Director David Esbjornson has employed an open thrust stage to eliminate any separation between the production and the audience. The continuum which he creates makes our space feel a part of Grover's Corners. This effect is heightened when scenes overlap into various areas of the auditorium. This feeling of being within Grover's Corners reaches its most satisfying, inclusive apogee during the wedding ceremony of Emily and George. We are in that New England church as the wedding party enters from the rear doors, and Mrs. Soames, that gossipy annoying church lady sits in the third row (in a chair placed next to an aisle seat) and, seeking attention and approval, loudly cries and gushes to the person next to her about what a beautiful wedding it is.
Set designer Riccardo Hernandez and lighting designer Scott Zielinski have added small lightbulbs hanging down from the ceiling above the stage and auditorium which, when gently lit during the last part of the third act, nicely enhance the sense of an expansive universe.
Boyd Gaines is a perfectly relaxed, gently ironic, perfectly underplayed Stage Manager.
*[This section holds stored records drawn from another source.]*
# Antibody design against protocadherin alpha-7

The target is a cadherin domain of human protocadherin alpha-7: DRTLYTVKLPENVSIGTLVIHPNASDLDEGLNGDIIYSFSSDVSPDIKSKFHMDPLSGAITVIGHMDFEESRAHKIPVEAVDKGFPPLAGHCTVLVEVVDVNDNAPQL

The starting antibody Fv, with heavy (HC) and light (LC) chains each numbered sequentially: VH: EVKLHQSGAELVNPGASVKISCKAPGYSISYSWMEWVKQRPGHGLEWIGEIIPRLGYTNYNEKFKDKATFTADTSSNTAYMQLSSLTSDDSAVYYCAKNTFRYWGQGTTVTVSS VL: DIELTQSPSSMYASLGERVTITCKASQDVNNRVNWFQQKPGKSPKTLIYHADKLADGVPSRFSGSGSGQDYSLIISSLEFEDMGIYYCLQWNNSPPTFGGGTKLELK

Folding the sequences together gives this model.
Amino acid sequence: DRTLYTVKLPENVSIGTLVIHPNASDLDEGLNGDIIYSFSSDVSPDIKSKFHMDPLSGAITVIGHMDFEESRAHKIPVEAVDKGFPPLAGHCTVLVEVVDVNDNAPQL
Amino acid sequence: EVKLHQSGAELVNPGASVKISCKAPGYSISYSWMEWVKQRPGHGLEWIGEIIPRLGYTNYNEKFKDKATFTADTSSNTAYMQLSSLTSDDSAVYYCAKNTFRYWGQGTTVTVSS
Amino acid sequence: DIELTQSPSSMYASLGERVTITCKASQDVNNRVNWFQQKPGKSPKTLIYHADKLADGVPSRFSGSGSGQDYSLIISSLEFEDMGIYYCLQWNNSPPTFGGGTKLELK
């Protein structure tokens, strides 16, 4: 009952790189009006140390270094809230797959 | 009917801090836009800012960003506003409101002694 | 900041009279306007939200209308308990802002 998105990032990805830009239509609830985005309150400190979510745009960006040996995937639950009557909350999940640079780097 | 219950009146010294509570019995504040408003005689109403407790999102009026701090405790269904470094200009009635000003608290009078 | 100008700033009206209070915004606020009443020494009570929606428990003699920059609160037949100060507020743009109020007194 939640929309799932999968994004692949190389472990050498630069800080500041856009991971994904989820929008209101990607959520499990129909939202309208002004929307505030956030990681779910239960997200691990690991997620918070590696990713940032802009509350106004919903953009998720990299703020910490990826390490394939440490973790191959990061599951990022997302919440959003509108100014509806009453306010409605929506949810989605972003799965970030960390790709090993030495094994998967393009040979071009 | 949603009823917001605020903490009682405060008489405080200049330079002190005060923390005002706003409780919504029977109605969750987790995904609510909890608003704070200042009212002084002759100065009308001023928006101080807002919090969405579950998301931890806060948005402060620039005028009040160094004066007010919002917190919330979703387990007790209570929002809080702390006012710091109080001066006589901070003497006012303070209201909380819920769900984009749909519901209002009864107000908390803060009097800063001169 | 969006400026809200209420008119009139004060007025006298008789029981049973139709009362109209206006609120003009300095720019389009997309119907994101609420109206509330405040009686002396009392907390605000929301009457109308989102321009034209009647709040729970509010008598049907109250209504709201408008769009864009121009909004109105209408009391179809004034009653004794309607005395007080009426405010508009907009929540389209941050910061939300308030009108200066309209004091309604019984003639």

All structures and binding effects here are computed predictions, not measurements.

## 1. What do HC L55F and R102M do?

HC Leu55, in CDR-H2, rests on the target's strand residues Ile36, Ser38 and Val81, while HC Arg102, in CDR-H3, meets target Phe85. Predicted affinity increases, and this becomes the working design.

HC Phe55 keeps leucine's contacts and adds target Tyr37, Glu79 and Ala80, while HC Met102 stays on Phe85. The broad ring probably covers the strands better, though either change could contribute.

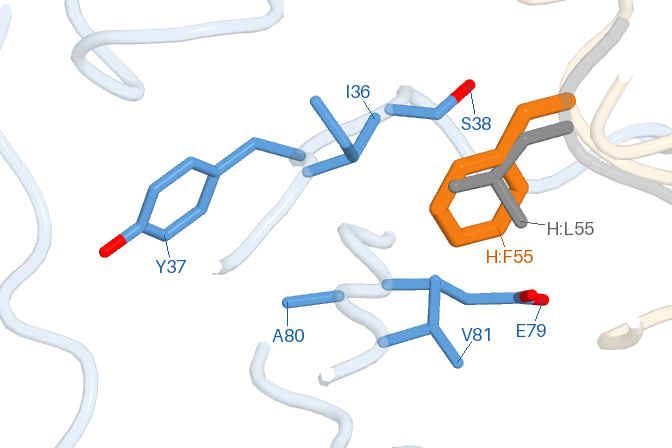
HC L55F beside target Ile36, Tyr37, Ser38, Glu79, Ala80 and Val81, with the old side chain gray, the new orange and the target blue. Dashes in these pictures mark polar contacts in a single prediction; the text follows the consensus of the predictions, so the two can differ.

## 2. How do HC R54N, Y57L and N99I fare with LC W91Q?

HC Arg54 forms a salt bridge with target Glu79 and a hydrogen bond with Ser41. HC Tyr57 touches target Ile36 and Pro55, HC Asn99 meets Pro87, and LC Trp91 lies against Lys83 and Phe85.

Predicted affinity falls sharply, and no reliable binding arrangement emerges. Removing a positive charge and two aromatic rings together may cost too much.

Despite his folksy demeanor, the Stage Manager has opinions, is sophisticated, and does not suffer fools gladly. However, while we get to catch glimpses of this, he will not let it get in the way of his gentlemanly gentleness. It is not an unusual interpretation, for this is how Thornton Wilder has written the role. However, Gaines has got it down perfectly. Also notice that, while Gaines is the softest spoken person on stage, his enunciation and projection are such that every one of his words is clearly heard.
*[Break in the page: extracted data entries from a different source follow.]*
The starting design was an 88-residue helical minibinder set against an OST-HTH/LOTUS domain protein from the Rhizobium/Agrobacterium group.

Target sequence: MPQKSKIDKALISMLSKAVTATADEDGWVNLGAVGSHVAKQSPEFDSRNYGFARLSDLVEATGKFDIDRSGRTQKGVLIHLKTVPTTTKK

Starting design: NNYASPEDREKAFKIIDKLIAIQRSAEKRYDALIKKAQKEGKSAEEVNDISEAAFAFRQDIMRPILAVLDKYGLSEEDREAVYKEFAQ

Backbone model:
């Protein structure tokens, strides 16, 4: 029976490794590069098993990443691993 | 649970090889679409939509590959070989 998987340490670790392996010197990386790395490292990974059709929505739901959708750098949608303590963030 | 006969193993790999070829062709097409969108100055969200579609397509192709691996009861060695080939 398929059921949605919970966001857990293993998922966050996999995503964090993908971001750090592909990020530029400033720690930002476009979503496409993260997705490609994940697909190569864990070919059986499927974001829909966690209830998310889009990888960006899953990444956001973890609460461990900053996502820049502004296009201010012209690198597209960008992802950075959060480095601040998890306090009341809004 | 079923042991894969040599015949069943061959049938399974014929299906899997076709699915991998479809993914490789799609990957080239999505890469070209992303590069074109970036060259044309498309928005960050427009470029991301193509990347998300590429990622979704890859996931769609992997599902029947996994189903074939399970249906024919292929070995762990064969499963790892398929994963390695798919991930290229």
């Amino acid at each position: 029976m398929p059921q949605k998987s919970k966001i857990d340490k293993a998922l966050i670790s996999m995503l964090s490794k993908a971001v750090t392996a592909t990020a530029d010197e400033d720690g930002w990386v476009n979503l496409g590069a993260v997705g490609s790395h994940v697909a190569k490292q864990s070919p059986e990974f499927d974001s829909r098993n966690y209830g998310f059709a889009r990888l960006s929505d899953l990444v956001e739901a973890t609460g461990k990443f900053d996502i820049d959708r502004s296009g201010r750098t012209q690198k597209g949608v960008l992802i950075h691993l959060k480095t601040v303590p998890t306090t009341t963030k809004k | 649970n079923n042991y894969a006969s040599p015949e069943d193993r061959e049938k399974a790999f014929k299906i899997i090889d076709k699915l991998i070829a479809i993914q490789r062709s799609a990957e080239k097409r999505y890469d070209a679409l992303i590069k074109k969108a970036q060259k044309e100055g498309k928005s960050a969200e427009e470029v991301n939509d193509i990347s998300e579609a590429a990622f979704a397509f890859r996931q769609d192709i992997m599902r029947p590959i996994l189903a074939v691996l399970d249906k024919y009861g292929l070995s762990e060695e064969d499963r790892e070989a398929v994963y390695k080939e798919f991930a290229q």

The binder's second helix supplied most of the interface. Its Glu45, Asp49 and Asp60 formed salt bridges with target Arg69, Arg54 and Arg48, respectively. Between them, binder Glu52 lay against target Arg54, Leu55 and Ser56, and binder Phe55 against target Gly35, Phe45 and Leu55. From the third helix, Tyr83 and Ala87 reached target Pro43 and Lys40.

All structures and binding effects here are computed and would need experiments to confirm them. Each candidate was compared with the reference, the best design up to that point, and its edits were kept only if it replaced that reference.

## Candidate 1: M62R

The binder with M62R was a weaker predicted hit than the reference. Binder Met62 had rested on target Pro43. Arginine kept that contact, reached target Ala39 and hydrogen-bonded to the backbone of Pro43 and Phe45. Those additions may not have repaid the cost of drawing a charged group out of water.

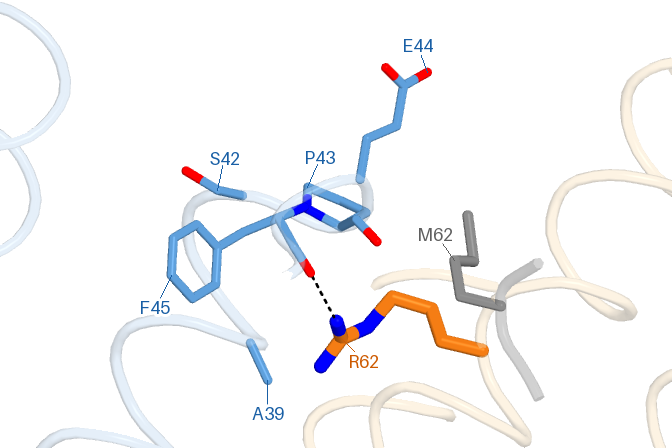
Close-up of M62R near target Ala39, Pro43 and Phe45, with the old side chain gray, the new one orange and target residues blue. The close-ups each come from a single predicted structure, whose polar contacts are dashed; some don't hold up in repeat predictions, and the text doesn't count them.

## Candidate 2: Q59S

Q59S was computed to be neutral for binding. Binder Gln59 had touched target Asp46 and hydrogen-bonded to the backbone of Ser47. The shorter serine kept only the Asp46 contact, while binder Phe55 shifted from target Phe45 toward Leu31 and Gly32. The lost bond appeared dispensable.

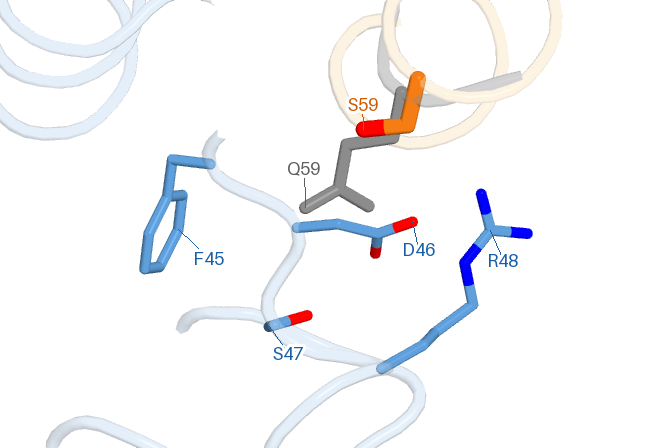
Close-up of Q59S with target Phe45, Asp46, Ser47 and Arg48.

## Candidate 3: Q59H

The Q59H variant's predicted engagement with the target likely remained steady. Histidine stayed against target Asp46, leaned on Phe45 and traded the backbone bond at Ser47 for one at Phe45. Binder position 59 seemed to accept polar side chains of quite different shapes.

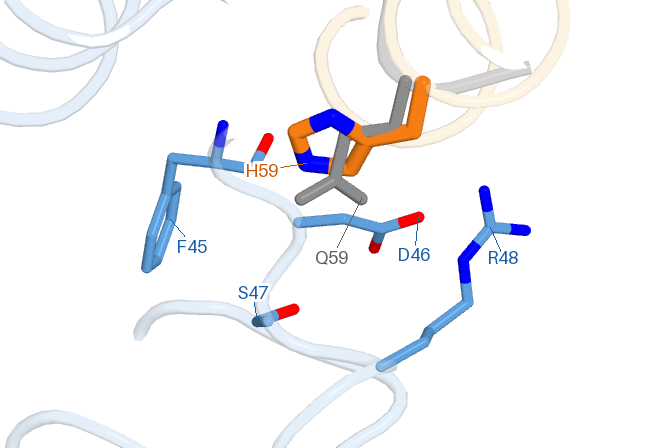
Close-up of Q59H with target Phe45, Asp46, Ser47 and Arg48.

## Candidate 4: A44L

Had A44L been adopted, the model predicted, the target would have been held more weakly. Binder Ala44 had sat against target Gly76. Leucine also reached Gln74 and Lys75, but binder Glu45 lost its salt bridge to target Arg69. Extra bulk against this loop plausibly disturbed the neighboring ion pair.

Gaines is well supported by an excellent ensemble cast. Kati Brazda (Mrs. Gibbs), Kathleen McNenny (Mrs. Webb), Sean Cullen (Dr. Gibbs), Lee Sellars (Mr. Webb), Aaron Ballard (Emily Webb), Pico Alexander (George Gibbs), Matthew Lawler (Simon Stimpson), and Wally Dunn (Professor Willard) lead an ensemble whose everyday simplicity completes Wilder's creations. The exception is the role of Mrs. Soames, well delineated by Mary McLain, who cuts across the gentler grain of Wilder's other characters.
To my taste, there are two missteps in the production. The three-act play is performed with just one intermission after the second act. It is understandable as it serves today's less patient audiences. However, it reduces the effect of a first act whose curtain leaves us with much to savor, and reduces the specialness of that golden day which comprises the second act. It felt to me that some small cuts have been made in the process, but my memory is such that I cannot state that definitively. Most importantly, the play feels rushed in its transition into two acts. The other misstep is the incorporation of a ghostly, echo sound during the third act. This is an inappropriate gimmick that disturbs the simple beauty of the writing.
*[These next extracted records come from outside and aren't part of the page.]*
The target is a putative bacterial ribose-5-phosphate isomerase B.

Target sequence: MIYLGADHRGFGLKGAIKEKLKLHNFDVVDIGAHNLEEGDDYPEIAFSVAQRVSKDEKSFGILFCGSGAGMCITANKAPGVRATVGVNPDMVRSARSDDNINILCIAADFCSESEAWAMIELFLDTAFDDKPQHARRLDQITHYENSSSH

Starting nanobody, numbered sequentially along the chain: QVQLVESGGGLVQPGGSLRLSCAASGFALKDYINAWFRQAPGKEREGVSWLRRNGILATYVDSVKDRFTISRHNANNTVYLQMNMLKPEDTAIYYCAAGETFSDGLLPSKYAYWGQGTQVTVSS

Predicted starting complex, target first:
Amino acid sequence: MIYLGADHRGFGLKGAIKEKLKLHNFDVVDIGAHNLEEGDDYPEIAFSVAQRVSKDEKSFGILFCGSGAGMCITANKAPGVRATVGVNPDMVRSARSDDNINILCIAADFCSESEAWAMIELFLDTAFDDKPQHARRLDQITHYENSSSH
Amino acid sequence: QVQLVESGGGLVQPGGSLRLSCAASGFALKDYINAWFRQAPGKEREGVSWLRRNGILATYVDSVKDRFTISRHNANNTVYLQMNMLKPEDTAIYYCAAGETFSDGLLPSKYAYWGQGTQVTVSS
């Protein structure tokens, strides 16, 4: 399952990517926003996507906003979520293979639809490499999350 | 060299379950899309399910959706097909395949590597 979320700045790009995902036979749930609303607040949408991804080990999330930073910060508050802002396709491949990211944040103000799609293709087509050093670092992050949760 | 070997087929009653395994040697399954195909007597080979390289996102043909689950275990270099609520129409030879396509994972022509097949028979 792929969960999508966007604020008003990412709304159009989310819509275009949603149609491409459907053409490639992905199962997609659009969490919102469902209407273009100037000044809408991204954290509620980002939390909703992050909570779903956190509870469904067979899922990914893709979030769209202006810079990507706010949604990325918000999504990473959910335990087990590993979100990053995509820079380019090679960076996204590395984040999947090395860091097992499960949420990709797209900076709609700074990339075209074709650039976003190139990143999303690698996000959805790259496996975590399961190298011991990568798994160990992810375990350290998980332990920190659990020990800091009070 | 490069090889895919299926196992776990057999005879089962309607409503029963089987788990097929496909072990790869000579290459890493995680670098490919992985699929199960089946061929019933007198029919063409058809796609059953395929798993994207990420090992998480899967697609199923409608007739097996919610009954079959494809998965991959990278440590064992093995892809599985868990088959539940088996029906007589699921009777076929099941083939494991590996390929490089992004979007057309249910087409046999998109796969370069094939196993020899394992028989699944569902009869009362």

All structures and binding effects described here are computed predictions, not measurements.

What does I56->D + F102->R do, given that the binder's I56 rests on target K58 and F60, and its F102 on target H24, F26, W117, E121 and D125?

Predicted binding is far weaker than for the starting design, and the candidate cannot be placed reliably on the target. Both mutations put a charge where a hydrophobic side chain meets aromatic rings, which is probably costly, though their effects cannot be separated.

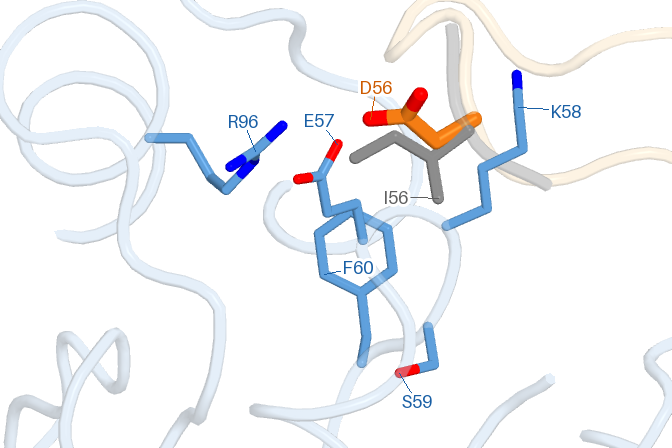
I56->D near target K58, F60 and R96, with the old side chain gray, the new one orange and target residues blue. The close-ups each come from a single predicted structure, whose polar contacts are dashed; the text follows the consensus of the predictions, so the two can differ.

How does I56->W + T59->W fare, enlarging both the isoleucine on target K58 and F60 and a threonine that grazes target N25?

Our Town is the first collaboration between George Street Playhouse and its prestigious next door neighbor, Mason Gross School of the Arts at Rutgers University (where director David Esbjornson is the chair of the theatre department). George Street Playhouse Artistic Director David Saint has written that "The impetus behind this venture was to allow us to do large cast classic plays while allowing the most talented graduates of Mason Gross to work side-by-side with seasoned professional actors from New York." The George Street - Mason Gross initiative is off to an impressive start with this production of Thornton Wilder's masterpiece Our Town with a large gifted cast of superbly integrated actors .
Our Town continues performances (Evenings: Tuesday - Saturday (except 5/21, 5/22) 8 pm/ Sunday (except 5/4, 5/18) 7 pm / Matinees: Thursday, Saturday and Sunday (except 5/8, 5/17, 5/22) through May 25, 2014, at the George Street Playhouse, 9 Livingston Avenue, New Brunswick, N.J. 08901; Box Office: 732-246-7717; Online: www.GSPonline.org.